Despite worldwide scale-up of human immunodeficiency virus (HIV) care services, relatively few countries have implemented isoniazid preventive therapy (IPT). Among other programmatic concerns, IPT completion tends to be low, especially when not fully integrated into HIV care clinics. To estimate non-completion of 6-month IPT and its predictors among HIV-positive adults aged 16 years. A prospective cohort study nested within a cluster-randomised trial of TB prevention was conducted between February 2012 and June 2014. IPT for 6 months was provided with pyridoxine at study clinics. Non-completion was defined as loss to follow-up (LTFU), death, active/presumptive TB or stopping IPT for any other reason. Random-effects logistic regression was used to determine predictors of non-completion.
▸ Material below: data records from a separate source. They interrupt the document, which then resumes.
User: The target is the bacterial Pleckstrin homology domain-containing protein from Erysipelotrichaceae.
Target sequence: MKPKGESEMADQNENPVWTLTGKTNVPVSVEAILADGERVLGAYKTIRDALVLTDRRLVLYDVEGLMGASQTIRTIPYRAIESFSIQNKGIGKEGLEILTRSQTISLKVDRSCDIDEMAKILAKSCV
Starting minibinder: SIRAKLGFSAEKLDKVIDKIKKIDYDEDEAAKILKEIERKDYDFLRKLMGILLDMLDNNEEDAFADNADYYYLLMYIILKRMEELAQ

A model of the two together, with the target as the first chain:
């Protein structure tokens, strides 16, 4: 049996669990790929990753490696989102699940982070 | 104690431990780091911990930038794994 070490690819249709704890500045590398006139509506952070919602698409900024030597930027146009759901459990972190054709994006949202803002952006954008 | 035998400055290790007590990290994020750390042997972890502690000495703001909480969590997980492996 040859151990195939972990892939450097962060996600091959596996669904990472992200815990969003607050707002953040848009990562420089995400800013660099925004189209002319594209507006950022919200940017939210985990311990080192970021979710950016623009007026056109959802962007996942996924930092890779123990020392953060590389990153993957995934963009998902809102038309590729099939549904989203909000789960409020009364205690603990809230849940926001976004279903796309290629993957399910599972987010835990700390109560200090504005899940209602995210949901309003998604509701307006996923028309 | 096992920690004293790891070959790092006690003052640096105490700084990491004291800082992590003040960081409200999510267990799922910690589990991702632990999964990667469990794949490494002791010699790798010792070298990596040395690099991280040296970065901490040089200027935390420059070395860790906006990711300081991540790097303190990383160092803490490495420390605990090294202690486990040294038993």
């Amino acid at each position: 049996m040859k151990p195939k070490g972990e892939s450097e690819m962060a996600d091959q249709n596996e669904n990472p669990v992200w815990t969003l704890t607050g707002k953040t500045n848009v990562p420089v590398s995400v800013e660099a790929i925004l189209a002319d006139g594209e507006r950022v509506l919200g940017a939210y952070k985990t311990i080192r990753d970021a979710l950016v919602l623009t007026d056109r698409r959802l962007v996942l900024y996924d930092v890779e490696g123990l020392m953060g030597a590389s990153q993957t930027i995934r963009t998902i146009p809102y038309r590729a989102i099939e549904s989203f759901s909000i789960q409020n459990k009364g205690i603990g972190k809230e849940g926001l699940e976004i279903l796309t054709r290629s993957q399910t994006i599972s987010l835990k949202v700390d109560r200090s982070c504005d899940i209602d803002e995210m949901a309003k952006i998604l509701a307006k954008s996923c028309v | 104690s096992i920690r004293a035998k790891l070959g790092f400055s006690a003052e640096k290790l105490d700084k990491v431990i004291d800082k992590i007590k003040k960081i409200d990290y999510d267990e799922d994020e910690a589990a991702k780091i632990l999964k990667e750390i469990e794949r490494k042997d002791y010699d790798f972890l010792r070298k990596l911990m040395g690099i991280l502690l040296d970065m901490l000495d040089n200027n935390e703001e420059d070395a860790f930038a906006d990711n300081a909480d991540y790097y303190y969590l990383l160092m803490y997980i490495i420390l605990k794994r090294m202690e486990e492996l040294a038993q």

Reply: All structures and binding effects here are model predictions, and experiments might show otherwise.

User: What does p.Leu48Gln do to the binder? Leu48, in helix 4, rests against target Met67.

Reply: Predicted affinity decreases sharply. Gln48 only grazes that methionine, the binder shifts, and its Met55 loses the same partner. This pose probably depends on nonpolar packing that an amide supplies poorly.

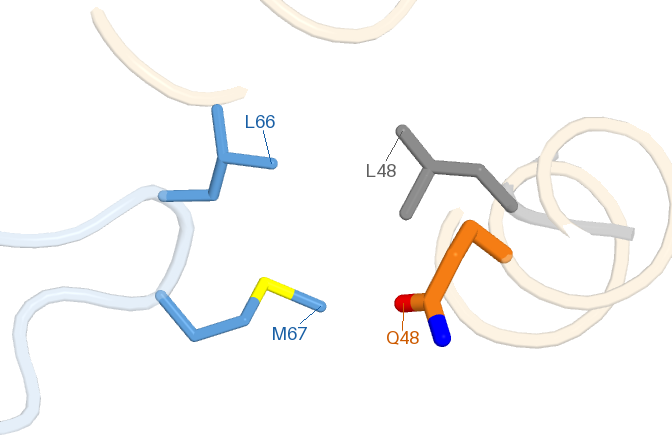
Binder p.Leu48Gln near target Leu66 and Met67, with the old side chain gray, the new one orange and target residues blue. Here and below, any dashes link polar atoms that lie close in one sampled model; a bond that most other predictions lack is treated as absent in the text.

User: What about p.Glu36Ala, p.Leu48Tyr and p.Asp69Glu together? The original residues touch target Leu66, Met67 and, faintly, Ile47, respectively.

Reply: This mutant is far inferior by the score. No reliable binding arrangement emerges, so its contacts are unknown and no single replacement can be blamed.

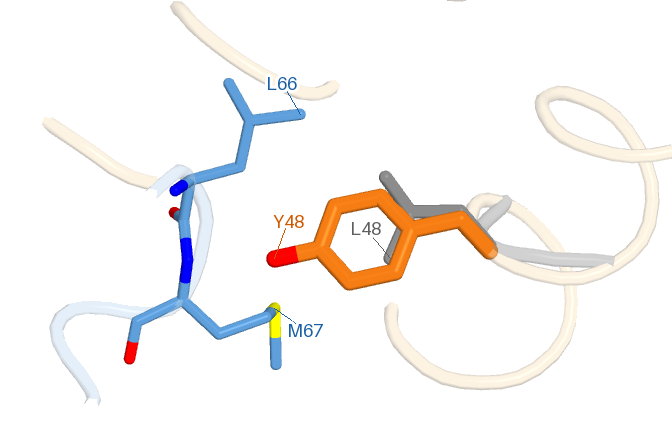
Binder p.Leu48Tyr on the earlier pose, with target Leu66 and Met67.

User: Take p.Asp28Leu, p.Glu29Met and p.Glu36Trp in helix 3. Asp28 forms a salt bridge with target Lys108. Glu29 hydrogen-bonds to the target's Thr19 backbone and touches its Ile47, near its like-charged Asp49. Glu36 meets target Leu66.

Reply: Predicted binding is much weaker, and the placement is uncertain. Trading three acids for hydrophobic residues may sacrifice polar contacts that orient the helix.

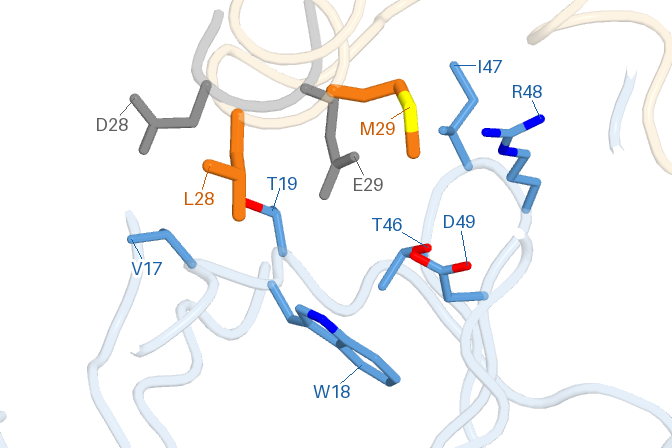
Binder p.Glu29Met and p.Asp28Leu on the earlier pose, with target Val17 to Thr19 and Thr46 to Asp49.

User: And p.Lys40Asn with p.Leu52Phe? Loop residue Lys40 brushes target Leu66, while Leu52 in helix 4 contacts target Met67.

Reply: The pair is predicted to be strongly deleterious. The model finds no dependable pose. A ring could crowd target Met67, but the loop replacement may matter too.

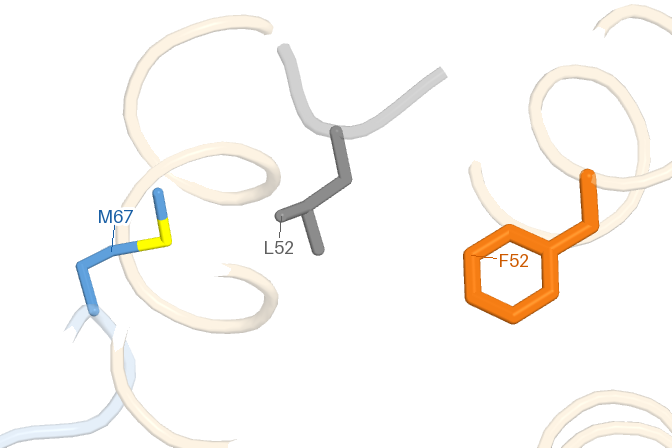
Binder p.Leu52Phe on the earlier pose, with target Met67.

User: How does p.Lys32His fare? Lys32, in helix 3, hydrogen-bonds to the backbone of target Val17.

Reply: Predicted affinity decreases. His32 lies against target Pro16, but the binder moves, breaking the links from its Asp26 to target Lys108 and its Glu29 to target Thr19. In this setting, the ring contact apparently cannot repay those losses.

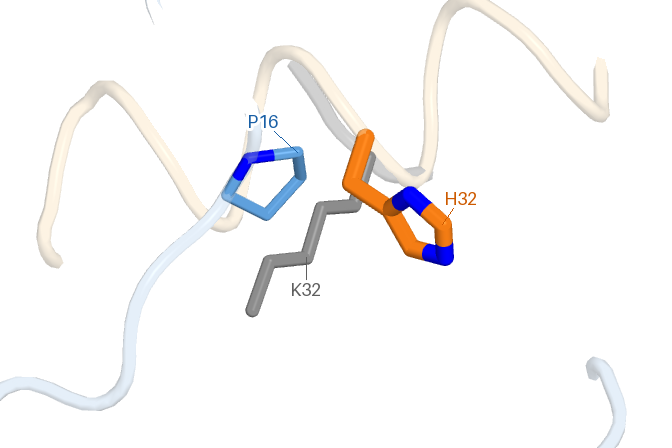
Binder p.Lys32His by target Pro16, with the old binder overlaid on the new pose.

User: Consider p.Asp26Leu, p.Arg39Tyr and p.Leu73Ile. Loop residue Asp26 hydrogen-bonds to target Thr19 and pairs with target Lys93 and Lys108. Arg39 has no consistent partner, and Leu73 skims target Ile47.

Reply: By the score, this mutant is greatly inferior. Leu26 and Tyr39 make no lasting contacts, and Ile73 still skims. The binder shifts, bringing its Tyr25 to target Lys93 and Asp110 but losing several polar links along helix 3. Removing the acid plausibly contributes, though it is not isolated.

Of 1284 HIV-positive adults initiated on IPT, 885/1280 (69.1%) were female; the median CD4 count was 337 cells/μl (IQR 199-511); 320 (24.9%) did not complete IPT. After controlling for antiretroviral treatment status, IPT initiation year, age and sex, non-completion of IPT was associated with World Health Organization stage 3/4 (aOR 1.76, 95%CI 1.22-2.55), CD4 count 100-349 cells/μl (aOR 1.93, 95%CI 1.10-3.38) and any reported side effects (aOR 22.00, 95%CI 9.45-46.71). Completion of IPT was suboptimal. Interventions to further improve retention should target immunosuppressed HIV-positive adults and address side effects.